米豆豆点头,猜到了,不然他不会这么快放她走。不过,未免太痛快了,不是说她不想走。而是以赵明诚的性格,既然已经抓了她,和萧冀陌又处在对立面,难免要整出些事来,即便对她和萧冀陌没什么实质性伤害,他也非节外生点枝不可。否则把她带到这,好吃好喝地养着,萧冀陌一回来甚至都不用找他,他自己就麻溜地放了人,怎么想都觉得诡异。
“呵呵。”赵明诚沉沉一笑,看着米豆豆咬着筷子满是纠结的脸,垂下眼睑难掩苦涩。我哪里不想留你多待几天。可是你不想待在这里,若不是要跟我学武,你恐怕连跟我说话都不愿吧……他既然已经回来了,我的任务就已经完成,又何苦霸着你继续招你讨厌……
放下竹筷,赵明诚脸上苦涩的表情仿佛从未存在过。他修长的手指轻轻敲击着桌面,米豆豆看着他一脸检查学生作业的老师表情,无奈地叹息,知道这是又要拉着她练轻功了。
于是,这一方小院子里……
“没错,步法还可以再快些。运气,别用蛮力,记得运气。”赵明诚坐在石凳上翘着二郎腿满脸悠闲。米豆豆丝毫不怀疑要是在桌子上放那么一小碟瓜子他还会抓上一把嗑起来。

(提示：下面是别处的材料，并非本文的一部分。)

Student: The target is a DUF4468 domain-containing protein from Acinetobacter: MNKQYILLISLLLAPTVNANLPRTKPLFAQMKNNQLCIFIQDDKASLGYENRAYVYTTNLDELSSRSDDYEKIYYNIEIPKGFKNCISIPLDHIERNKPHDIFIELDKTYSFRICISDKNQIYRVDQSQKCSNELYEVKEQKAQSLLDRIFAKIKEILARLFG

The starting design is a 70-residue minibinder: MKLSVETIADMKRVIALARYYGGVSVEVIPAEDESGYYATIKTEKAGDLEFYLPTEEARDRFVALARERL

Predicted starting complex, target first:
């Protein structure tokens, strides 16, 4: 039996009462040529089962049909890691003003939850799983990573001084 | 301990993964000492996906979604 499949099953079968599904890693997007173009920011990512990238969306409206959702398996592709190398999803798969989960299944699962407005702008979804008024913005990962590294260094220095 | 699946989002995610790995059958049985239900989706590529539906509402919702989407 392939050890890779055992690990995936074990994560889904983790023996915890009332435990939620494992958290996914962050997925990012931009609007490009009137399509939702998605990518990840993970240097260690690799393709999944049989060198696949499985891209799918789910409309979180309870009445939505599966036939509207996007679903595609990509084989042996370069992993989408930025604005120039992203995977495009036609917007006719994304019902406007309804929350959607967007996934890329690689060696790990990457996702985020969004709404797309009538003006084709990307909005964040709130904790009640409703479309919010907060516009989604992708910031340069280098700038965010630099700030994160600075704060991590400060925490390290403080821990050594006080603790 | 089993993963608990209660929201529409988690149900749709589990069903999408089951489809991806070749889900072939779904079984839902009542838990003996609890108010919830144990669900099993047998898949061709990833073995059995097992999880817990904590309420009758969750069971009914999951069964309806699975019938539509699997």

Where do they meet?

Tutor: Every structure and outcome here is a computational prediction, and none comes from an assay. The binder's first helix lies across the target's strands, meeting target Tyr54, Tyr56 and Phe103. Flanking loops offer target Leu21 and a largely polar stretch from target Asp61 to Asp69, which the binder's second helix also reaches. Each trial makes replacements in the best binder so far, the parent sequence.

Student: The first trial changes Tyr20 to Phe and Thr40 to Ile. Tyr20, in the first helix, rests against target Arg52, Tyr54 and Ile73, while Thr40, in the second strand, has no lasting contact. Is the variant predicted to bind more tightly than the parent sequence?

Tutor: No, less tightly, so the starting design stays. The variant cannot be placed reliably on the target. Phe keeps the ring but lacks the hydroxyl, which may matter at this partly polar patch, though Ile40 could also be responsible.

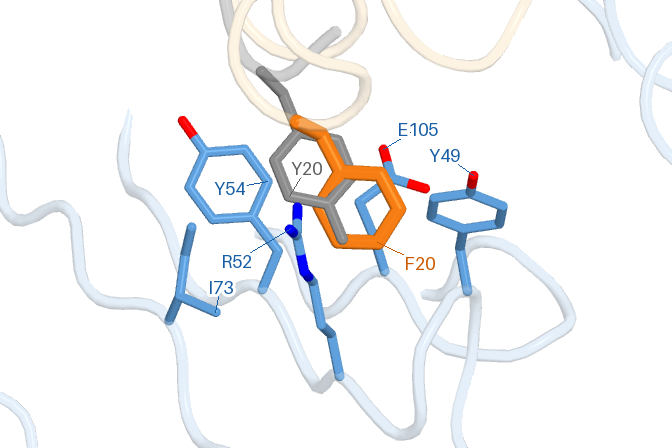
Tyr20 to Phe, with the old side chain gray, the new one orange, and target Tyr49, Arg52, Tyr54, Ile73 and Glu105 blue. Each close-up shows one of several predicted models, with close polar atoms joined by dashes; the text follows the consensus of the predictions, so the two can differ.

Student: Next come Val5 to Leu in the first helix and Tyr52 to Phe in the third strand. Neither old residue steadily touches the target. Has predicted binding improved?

轻笑着摇了摇头,她集中精力练的认真。这人平日里看起来不着调的很,可是认真起来却又简直到了变态的地步。在他几乎是鸡蛋里挑骨头的督促之下,短短几日,米豆豆的轻功便突飞猛进。
其实说是轻功却有些牵强,因为轻功是飞的,没个一两年苦练和内力傍身,根本不可能练成。而赵明诚教她的东西,更像是一种步法,倒是和段誉的凌波微步有异曲同工之妙。
老师教得好,再加上米豆豆受了刺激一心想让自己变强,这么个速成的武功,很快便被米豆豆掌握了要领。如今虽谈不上飞檐走壁,腾云驾雾,但是至少换到以前,沈寒那一山寨子土匪,恐怕都别想追到她。只要回去之后再多加练习,其效果倒也和轻功无异。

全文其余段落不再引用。